I also didn't like that, ultimately, Action Comics and Superman were secondary to the main story. It's become a common practice for both Marvel and DC. They give comic book readers too many choices not to read comic books. Readers can follow the main event mini-series, not follow a character's regular title(s), and then ignore them when the event series is over. These events don't seem to increase the readership of monthly titles once they are over. Yet the Big 2 seem to continuously dip in that well.
The murder mystery that ended World Of New Krypton did not interest me as much as the conflict between Kal-El and Zod, which filled the first six to eight issues. Also, ending the mini-series as a lead-in to another mini-series, Last Stand Of New Krypton, did not sit well with me. The ending of one mini-series should not be the beginning of another. Having Brainiac's ship appear on the last page of the last issue of Last Stand Of New Krypton was not an ending at all. It was the climax leading into the next issue of the story. Either New Krypton should have been extended a few more issues, or the story tightened somehow to fit in twelve issues.
One thing this whole storyline has succeeded in doing, if the new Superman creative teams follow up on it, is alter the status quo for the Man of Steel. With the introduction of anti-Kryptonian weapons, by both New Krypton and Earth ironically, superman is not as invulnerable as he was before. He is no less powerful, but now there are some weapons that can injure or kill him. They aren't all involving kryptonite, but exposing Kryptonians to red solar radioation. It will be interesting to see how superman outsmarts this new threat.
Also, I will be looking forward to seeing what happens to Chris Kent, if he survives War Of The Supermen #4. Will he be adopted by Clark and Lois? If so, will Superman's descendants come from Chris, so that DC can avoid the situation of having Clark and Lois having children?
Finally, I will be looking forward to a break from event mini-series. I will be picking up DC Universe: Legacies, but after that, I'll be content to read the regular Superman titles, and use the extra money left over to expand into other titles, like Fables, Jack Of Fables and Elephantmen.

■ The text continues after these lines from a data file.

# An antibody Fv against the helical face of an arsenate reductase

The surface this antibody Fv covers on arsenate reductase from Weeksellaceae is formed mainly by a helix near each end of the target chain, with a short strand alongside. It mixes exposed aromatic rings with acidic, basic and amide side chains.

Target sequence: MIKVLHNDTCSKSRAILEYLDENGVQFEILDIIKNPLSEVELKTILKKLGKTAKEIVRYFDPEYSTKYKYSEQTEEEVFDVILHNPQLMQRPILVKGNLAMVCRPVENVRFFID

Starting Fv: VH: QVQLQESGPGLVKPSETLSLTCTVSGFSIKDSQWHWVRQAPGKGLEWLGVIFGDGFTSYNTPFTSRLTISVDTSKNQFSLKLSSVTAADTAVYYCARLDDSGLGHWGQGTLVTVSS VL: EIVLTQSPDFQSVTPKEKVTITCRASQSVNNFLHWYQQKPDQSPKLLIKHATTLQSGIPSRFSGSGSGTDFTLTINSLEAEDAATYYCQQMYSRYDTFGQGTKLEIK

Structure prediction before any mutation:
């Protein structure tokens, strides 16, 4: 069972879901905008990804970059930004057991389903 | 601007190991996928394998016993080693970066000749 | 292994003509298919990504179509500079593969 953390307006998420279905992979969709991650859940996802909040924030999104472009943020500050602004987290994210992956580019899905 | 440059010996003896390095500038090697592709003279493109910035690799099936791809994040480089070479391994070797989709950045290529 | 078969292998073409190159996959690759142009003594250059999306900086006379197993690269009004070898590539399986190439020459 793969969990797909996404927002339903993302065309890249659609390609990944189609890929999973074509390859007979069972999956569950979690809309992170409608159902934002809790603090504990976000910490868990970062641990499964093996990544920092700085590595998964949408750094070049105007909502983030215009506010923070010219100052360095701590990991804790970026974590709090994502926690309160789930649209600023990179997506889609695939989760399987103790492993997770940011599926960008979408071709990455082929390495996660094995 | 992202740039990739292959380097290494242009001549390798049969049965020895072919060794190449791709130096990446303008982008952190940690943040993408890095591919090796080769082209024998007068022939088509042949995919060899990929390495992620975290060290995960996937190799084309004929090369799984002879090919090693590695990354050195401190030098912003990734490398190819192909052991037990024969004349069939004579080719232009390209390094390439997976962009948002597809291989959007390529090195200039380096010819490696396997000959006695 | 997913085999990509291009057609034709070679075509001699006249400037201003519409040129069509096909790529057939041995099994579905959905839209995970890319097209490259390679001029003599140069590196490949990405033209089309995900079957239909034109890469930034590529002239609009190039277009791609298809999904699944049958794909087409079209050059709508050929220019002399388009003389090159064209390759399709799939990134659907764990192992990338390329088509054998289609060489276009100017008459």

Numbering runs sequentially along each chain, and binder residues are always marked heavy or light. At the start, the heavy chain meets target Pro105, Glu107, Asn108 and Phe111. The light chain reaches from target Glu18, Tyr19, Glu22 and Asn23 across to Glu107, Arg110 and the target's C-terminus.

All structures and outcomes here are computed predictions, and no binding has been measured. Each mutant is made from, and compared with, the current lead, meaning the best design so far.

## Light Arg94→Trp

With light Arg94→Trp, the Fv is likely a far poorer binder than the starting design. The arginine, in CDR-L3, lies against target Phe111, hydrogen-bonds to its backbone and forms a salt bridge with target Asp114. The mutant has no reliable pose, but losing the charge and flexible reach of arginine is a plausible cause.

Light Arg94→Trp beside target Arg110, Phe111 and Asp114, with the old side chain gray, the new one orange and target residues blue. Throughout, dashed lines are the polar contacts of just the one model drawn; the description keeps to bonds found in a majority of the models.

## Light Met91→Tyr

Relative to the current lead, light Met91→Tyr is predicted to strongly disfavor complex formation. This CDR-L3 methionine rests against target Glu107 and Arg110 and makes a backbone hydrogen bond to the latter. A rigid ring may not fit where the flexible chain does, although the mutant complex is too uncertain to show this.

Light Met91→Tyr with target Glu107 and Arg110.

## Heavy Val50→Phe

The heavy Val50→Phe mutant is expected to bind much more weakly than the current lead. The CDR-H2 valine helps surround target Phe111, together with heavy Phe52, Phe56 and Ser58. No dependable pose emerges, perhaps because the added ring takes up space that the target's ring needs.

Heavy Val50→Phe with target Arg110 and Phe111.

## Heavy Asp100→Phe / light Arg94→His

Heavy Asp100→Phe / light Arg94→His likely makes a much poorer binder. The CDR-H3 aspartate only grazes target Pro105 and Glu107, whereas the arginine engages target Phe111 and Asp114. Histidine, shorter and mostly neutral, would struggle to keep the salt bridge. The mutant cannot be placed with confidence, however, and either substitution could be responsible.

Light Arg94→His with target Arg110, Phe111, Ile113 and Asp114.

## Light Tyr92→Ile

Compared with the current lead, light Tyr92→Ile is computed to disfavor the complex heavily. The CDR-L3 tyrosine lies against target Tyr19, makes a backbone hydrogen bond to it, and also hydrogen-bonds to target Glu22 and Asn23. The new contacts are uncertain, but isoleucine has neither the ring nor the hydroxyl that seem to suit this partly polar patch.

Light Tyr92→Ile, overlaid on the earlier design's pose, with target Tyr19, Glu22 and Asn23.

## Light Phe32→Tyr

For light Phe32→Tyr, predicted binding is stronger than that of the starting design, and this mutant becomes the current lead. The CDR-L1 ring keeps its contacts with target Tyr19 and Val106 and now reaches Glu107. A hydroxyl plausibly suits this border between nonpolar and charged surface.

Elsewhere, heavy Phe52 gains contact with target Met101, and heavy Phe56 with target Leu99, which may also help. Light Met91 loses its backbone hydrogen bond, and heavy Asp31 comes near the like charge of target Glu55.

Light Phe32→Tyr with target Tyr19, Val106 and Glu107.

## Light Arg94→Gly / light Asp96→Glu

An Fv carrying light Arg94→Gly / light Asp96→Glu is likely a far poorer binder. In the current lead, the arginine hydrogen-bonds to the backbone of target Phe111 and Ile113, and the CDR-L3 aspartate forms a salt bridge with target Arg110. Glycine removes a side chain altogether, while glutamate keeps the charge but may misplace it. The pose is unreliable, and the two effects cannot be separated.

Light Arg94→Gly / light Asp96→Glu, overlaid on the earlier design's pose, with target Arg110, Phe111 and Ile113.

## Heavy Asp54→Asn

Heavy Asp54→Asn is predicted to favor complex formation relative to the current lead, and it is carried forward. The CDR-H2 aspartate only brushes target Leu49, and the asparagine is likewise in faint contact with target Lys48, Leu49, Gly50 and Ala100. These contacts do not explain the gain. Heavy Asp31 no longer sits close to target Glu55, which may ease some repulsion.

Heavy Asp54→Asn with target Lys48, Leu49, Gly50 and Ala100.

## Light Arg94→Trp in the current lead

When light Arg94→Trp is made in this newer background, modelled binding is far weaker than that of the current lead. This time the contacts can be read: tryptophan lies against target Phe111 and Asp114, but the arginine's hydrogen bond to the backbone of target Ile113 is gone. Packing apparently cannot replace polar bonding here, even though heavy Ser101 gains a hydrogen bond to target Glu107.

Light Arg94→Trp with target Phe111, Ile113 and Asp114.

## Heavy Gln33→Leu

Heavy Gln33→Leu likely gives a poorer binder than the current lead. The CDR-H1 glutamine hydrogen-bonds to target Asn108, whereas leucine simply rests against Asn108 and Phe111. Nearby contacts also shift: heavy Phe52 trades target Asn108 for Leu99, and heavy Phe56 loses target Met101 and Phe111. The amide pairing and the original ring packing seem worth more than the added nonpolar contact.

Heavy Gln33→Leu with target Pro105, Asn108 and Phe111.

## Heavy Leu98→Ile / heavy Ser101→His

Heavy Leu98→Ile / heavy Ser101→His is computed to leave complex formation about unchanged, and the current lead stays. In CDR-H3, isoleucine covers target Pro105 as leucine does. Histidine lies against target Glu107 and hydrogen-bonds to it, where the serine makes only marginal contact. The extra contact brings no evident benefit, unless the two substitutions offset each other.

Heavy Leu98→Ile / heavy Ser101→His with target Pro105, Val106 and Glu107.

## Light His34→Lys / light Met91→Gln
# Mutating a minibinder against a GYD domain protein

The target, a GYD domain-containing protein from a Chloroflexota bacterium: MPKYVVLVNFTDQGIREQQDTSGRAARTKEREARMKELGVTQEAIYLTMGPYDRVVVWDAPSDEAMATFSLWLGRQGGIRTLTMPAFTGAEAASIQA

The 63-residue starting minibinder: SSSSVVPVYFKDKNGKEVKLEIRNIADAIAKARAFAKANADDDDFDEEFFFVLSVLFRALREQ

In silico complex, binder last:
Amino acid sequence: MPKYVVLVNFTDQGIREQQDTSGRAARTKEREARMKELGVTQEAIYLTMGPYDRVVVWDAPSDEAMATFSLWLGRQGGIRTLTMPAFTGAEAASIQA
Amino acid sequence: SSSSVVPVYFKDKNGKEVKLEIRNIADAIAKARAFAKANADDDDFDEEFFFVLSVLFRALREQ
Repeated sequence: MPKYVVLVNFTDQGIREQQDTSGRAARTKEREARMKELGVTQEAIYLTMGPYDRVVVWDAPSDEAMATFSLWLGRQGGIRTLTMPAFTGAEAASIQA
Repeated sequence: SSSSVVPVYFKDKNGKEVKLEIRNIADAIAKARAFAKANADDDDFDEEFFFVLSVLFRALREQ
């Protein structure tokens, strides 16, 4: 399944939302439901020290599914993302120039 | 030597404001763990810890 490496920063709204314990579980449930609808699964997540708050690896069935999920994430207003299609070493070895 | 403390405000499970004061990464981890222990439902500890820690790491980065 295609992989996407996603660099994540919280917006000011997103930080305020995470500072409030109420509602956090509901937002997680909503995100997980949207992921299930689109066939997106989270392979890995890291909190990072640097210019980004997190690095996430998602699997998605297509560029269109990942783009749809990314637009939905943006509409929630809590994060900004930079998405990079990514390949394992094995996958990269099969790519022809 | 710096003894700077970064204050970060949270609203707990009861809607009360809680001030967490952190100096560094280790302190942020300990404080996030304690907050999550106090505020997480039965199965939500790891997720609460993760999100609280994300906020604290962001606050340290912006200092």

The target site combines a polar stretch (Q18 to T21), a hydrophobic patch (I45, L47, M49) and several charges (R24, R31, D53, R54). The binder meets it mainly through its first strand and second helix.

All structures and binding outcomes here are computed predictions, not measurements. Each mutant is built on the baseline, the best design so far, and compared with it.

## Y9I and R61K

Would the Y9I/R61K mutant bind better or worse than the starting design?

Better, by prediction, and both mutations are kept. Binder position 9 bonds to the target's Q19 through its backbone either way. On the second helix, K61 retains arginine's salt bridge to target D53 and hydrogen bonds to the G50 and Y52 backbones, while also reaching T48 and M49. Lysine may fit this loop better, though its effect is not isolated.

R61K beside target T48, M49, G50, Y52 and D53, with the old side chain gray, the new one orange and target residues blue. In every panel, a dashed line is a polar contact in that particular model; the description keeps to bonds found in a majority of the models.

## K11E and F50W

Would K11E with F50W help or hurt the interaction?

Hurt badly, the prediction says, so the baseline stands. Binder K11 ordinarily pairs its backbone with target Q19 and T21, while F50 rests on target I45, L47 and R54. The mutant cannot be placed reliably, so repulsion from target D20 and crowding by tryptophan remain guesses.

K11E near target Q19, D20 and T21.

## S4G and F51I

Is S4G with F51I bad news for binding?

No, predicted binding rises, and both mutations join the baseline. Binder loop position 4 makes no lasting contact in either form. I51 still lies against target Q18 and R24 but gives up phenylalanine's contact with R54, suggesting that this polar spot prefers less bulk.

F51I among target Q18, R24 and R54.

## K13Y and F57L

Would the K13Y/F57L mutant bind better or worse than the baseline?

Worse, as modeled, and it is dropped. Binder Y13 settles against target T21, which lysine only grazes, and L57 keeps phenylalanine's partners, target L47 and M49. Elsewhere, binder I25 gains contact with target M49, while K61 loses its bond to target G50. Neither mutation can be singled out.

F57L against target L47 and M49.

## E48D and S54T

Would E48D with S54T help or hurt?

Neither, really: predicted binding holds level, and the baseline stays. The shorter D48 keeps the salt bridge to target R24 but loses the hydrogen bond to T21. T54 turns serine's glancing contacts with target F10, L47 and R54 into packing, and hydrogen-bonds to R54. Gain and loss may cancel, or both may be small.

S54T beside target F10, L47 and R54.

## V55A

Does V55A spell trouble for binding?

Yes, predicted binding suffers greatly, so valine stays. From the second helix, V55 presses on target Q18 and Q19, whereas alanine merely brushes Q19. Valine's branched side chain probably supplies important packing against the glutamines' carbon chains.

With the end of the New Krypton storyline, new creative teams will be coming on board the Superman titles. Beginning with Superman #701, writer J. Michael Straczinski, cover artist John Cassaday and story artists Eddy Barrows and J. P. Mayer will be crafting those stories. Over in Action Comics #890, writer Paul Cornell replaces Marc Guggenheim, who was originally scheduled to be the new writer, but has gone on to another project for DC. The art team will be cover artist David Finch and story artist Pete Woods.